Abstract

The ubiquity of mobile devices use has generated huge volumes of location-aware contextual data, providing opportunities enriching various location-based social network (LBSN) applications – e.g., trip recommendation, ride-sharing allocation and taxi demand prediction etc. Trajectory-based social circle inference (TSCI), which aims at inferring the social relationships among users based on the human mobility data, has received great attention in recent years due to its importance in many LBSN applications. However, existing solutions suffer from three key challenges, including (1) lack of modeling contextual feature in user check-ins; (2) cannot capture the structural information in user motion patterns; (3) and fail to consider the underlying mobility distribution.

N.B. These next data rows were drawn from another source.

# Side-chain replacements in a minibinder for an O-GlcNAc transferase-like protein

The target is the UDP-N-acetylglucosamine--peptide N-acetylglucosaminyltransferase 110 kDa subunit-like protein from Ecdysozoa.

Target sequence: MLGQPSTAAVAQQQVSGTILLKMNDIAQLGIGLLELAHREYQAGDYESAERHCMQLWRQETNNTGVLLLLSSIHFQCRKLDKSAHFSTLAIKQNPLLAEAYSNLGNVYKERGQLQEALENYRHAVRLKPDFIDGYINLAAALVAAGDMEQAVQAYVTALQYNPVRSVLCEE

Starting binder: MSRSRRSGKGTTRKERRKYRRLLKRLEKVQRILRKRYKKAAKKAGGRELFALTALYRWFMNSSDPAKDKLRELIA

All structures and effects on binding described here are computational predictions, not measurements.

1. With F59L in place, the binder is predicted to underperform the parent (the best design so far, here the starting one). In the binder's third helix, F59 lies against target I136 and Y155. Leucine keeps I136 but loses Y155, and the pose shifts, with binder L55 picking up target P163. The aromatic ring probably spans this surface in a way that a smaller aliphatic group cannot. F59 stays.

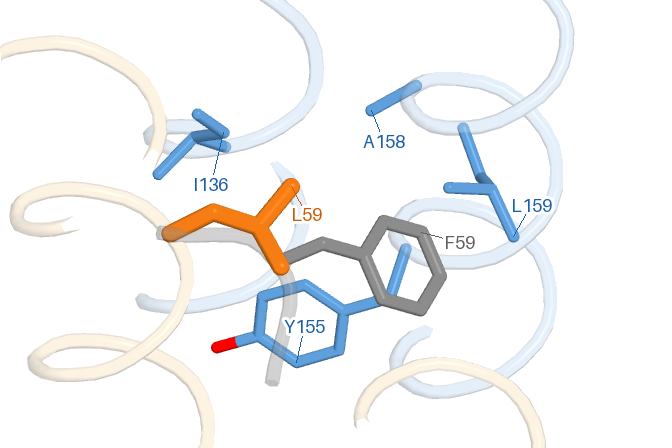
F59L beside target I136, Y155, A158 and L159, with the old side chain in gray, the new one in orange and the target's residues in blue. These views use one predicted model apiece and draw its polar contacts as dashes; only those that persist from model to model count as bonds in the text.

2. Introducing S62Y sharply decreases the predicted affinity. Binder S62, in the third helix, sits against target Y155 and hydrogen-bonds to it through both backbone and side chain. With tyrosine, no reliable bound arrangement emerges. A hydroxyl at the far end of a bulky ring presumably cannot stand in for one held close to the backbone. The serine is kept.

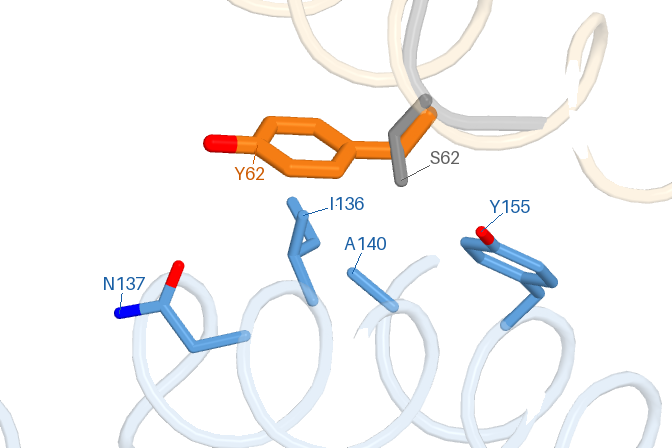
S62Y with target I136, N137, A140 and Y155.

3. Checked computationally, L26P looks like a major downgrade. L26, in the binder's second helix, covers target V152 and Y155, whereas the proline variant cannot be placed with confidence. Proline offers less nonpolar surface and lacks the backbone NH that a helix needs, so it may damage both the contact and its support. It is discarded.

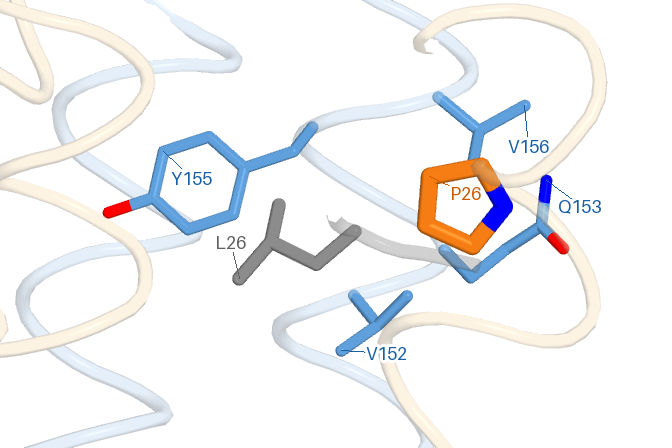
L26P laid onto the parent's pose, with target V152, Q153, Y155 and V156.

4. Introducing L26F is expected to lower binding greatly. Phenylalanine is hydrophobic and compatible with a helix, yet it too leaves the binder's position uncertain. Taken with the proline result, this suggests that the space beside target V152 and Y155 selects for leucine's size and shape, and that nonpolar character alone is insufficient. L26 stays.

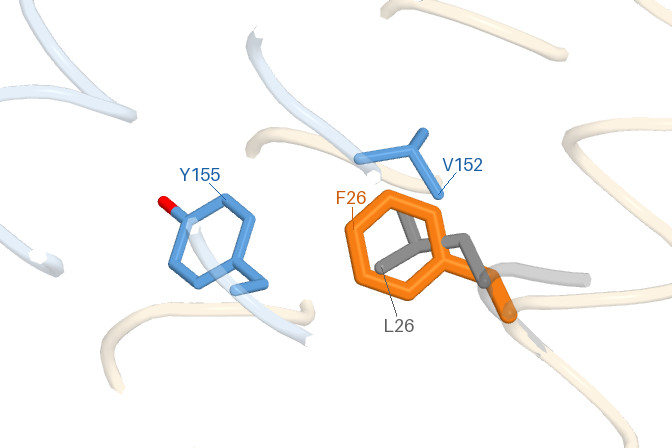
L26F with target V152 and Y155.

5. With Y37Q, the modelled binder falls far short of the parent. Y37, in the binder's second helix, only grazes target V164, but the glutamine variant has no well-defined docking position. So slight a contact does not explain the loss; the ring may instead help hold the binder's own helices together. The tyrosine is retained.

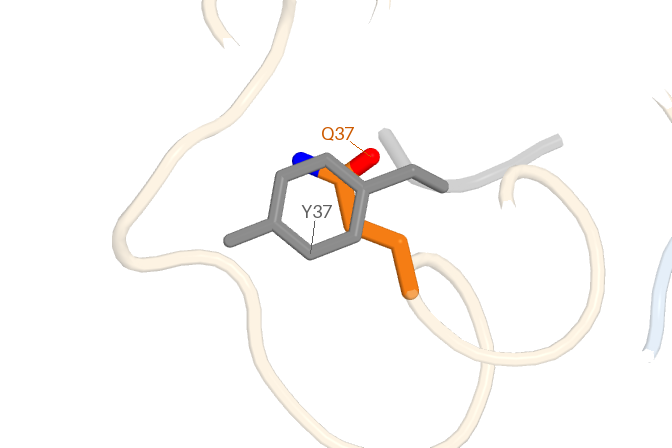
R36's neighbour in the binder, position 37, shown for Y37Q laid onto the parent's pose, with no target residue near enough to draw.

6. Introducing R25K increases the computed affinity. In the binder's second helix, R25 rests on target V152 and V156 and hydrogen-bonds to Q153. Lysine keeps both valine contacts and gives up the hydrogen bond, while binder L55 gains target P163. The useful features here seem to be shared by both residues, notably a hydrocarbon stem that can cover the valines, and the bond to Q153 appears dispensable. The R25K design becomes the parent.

In this paper, we propose a novel framework ASCI-CAM (Adversity-based Social Circles Inference via Context-Aware Mobility) to address the above challenges. ASCI-CAM is a graph-based model taking into account the contextual information associated with check-ins which, combined with an attentive auto-encoder, allows for semantic trajectory representation. We regularize the learned trajectory embedding with an adversarial learning procedure, which allows us to better understand the user mobility patterns and personalized trajectory distribution. Our extensive experiments on real-world mobility datasets demonstrate that our model achieves significant improvement over the state-of-the-art baselines.